Data absensi, termasuk kehadiran saat apel pagi, sejak bulan Januari harus diserahkan oleh seluruh OPD, yang akan menjadi bukti autentik kehadiran PPPK paruh waktu. Hal itu bisa menjadi dasar pertimbangan untuk memperpanjang atau menghentikan kontrak PPPK paruh waktu.

"Jika di absensi mereka terbukti tidak masuk kerja tanpa keterangan berapa hari nanti diakumulasi, termasuk kehadiran apelnya, kami minta Kepala OPD jujur menyampaikan laporan," katanya.

Status PPPK paruh sudah dimulai tahun 2025 untuk mengakomodasi seluruh tenaga honorer di daerah. Pemerintah daerah memberikan kontrak satu tahun dan bisa diperpanjang di tahun berikutnya dengan catatan memenuhi kriteria disiplin serta kinerja yang baik.

Baca juga: Gubernur NTB meminta relaksasi rekrutmen tenaga profesional ASN

Di sisi lain, tambah Taufik, BKPSDM saat ini tengah memproses pemberhentian dua orang PPPK paruh waktu. Status pemberhentian keduanya sudah diusulkan oleh masing-masing OPD.

"Kedua PPPK paruh waktu yang kami proses pemberhentiannya karena mengundurkan diri bulan lalu," katanya.

Baca juga: Mataram usulkan pembayaran gaji PPPK ke pemerintah pusat

Berdasarkan informasi, dua orang PPPK paruh waktu menguburkan diri karena diterima bekerja di tempat lain.

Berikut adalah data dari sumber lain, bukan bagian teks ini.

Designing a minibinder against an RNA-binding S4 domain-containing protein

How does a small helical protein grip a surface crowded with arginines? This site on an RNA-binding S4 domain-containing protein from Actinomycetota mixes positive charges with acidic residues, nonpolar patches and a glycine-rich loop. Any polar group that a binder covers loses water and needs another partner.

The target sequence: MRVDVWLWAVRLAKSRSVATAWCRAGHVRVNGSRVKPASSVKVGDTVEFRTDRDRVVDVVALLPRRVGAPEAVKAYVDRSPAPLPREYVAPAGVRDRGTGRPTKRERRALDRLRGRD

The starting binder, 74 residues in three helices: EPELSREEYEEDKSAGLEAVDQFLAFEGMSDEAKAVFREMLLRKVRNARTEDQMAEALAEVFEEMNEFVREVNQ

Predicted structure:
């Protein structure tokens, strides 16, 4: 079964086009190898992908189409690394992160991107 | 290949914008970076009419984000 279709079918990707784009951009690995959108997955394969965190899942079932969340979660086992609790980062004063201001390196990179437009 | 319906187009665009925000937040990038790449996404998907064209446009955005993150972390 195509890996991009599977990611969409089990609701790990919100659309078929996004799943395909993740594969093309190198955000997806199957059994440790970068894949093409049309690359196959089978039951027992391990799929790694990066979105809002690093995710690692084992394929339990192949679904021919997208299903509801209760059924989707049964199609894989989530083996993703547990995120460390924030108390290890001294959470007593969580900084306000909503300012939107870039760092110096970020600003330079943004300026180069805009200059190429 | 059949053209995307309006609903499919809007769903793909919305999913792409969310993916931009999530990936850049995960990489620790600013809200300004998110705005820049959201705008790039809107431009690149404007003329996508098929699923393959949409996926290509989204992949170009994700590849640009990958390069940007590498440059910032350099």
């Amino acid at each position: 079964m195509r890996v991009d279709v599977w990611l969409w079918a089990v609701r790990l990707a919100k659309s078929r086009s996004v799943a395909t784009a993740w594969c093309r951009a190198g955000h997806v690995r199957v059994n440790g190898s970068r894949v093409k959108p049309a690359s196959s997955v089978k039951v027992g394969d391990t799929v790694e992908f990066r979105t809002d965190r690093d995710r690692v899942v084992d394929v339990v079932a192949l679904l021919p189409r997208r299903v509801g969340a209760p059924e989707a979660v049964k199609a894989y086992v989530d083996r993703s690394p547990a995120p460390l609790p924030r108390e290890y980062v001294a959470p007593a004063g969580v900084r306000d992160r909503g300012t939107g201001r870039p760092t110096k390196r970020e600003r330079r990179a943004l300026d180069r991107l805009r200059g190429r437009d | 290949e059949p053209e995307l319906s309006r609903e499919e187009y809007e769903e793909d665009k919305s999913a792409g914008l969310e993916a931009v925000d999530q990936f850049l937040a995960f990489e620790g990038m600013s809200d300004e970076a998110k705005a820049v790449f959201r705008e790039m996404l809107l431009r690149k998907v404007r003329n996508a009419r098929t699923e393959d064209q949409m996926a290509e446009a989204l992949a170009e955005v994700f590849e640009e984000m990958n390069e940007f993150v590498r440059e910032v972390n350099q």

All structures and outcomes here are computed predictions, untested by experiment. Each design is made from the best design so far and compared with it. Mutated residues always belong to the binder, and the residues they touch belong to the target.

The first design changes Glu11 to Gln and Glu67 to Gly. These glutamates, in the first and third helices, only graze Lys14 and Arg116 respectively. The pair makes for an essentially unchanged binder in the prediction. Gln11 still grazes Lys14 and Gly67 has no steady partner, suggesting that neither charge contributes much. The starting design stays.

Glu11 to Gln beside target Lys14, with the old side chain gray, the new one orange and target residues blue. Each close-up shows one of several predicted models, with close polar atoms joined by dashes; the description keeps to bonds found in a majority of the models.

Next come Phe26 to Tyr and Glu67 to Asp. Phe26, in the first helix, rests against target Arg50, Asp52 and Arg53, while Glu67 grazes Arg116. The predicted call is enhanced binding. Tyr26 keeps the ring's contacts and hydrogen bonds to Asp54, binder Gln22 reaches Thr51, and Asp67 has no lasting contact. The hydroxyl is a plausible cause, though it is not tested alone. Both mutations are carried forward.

Untuk itu usulan pemberhentiannya langsung diproses oleh BKPSDM melalui sistem.

Selain itu ada juga PPPK paruh yang pemberhentiannya sedang diproses karena terindikasi melanggar hukum atau indikasi terlibat penyalahgunaan narkoba pada salah satu OPD.

"Untuk PPPK yang terindikasi terlibat penyalahgunaan narkoba itu sudah kami usulkan dipecat," katanya.